Ridley Scott prend son temps et peu à peu tout dans Prometheus s’imbrique de façon parfaitement fluide. Nous y découvrons ainsi les bases d’une œuvre nouvelle, encore en gestation et qui avec les années, une fois que le voile de la nouveauté aura disparu, deviendra surement pour toute une nouvelle génération de spectateurs le film de science fiction incontournable, une œuvre culte. Les autres, nous autres, fans de la saga originelle, nous y trouverons, pendant les trois quarts du film, de subtiles références à la fois stylistiques (le vaisseau est version high-tech du Nostromo, l’esthétique noire de Giger, etc.), mais aussi iconiques (les œufs, la muraille représentant le nécromorphe) et surtout thématiques (rapport à l’utérus et à la fécondation, la sexualité latente de chaque créature, etc.) qui structurent l’ensemble de la licence mais aussi et surtout une grande partie de l’œuvre du cinéaste.
Et, elles sont à ce point bien intégrées et bien pensées qu’on regrette finalement le dernier quart du film, monumental et au rythme effréné, mais qui malheureusement tente d’établir un lien direct avec le Huitième passager et le fait de façon tellement grossière et maladroite qu’il remet en question toutes ces allusions jusqu’alors subtiles et provoque ainsi une colossale frustration. Non pas parce que ces références soient les seules questions sans réponses, les zones d’ombres sont le sel de cette saga, mais davantage parce qu’elles soulignent toutes les incohérences du scénario et les raccourcis un peu grossiers qui empêchent le film de s’épanouir en tant que point de départ d’une nouvelle saga.

Toutefois, le film développe des questionnements et des problématiques qui, à l’image de la mise en scène de Scott, s’avèrent titanesques. En effet, si l’ambiance sombre et le ton pessimiste du premier volet de la saga restent présents dans Prometheus, ils ne servent plus les mêmes enjeux. Ici, l’horreur n’est pas le propos (même si les spectateurs friands de ce genre de film seront servis notamment grâce à une séquence chirurgicale anxiogène et terrifiante), le film nous propose une quête sur la place de l’homme dans l’univers. C’est d’ailleurs ce que révèlent et structurent le score somptueux de Marc Streitenfeld, semblant au début anormalement triomphal, ainsi que le premier plan du film, évoquant 2001 : l’Odyssée de l’espace et donc son propos sur l’évolution de l’homme. Enveloppé par le mythe prométhéen dont les versions et les interprétations sont nombreuses, cette quête aussi philosophique que physique ne cesse d’être alimentée, se complexifiant à travers chaque personnage lui conférant peu à peu une dimension surprenante qui nous fait nous interroger sur la chose la plus essentielle que nous possédions, la foi. Le film ne cherche pourtant pas à être trop cérébral, trop métaphysique dans son propos, et préfère rester implicite, marquant le spectateur de façon durable grâce à des images fortes et le poussant à se questionner une fois la projection finie.

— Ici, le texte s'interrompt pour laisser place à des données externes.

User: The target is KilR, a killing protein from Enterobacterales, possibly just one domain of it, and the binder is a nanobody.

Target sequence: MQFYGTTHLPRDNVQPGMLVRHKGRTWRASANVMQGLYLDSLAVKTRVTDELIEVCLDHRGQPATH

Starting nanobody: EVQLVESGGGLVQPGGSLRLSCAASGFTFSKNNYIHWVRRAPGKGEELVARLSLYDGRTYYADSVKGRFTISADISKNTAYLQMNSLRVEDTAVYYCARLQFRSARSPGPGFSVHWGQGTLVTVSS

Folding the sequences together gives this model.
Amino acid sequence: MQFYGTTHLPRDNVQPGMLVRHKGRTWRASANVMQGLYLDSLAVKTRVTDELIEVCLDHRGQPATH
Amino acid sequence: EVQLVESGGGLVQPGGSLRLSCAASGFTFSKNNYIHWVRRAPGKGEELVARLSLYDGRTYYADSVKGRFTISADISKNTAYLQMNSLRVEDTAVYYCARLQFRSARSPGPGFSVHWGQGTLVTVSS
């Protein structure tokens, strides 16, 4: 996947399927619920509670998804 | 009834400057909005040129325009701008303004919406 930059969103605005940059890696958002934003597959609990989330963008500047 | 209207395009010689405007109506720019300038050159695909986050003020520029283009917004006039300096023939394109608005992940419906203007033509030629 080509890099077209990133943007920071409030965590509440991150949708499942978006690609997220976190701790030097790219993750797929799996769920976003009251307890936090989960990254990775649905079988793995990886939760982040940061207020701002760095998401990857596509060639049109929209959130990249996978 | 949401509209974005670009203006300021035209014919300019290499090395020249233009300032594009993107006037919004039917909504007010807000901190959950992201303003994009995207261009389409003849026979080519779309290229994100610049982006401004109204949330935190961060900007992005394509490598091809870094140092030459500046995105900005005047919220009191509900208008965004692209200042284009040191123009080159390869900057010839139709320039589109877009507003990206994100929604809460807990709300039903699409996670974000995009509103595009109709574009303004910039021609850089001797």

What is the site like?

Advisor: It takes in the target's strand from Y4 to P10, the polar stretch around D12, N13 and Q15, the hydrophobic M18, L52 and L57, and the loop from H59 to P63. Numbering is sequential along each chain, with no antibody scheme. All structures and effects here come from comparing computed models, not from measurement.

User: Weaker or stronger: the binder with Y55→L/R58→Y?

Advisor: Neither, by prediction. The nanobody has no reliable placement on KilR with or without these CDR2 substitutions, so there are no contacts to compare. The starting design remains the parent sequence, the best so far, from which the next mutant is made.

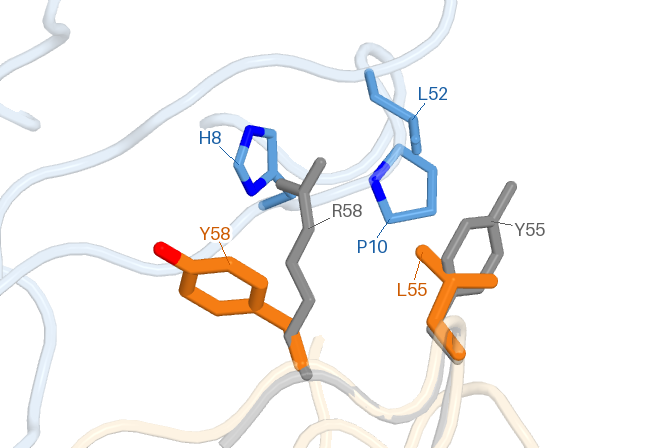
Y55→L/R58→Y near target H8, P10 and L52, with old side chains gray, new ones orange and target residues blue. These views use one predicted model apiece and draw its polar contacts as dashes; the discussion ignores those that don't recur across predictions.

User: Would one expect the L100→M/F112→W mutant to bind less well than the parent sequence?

Il faut s’y faire, Prometheus n’est pas là pour combler les vides laissés par la saga Alien. À l’image des quatre épisodes précédents, il développe une histoire qui étaye l’univers créé entre autres par Dan O'Bannon, mais construit ses enjeux ailleurs et se révèle alors être davantage un spin-off de qualité, que la préquelle révolutionnaire survendue par les médias.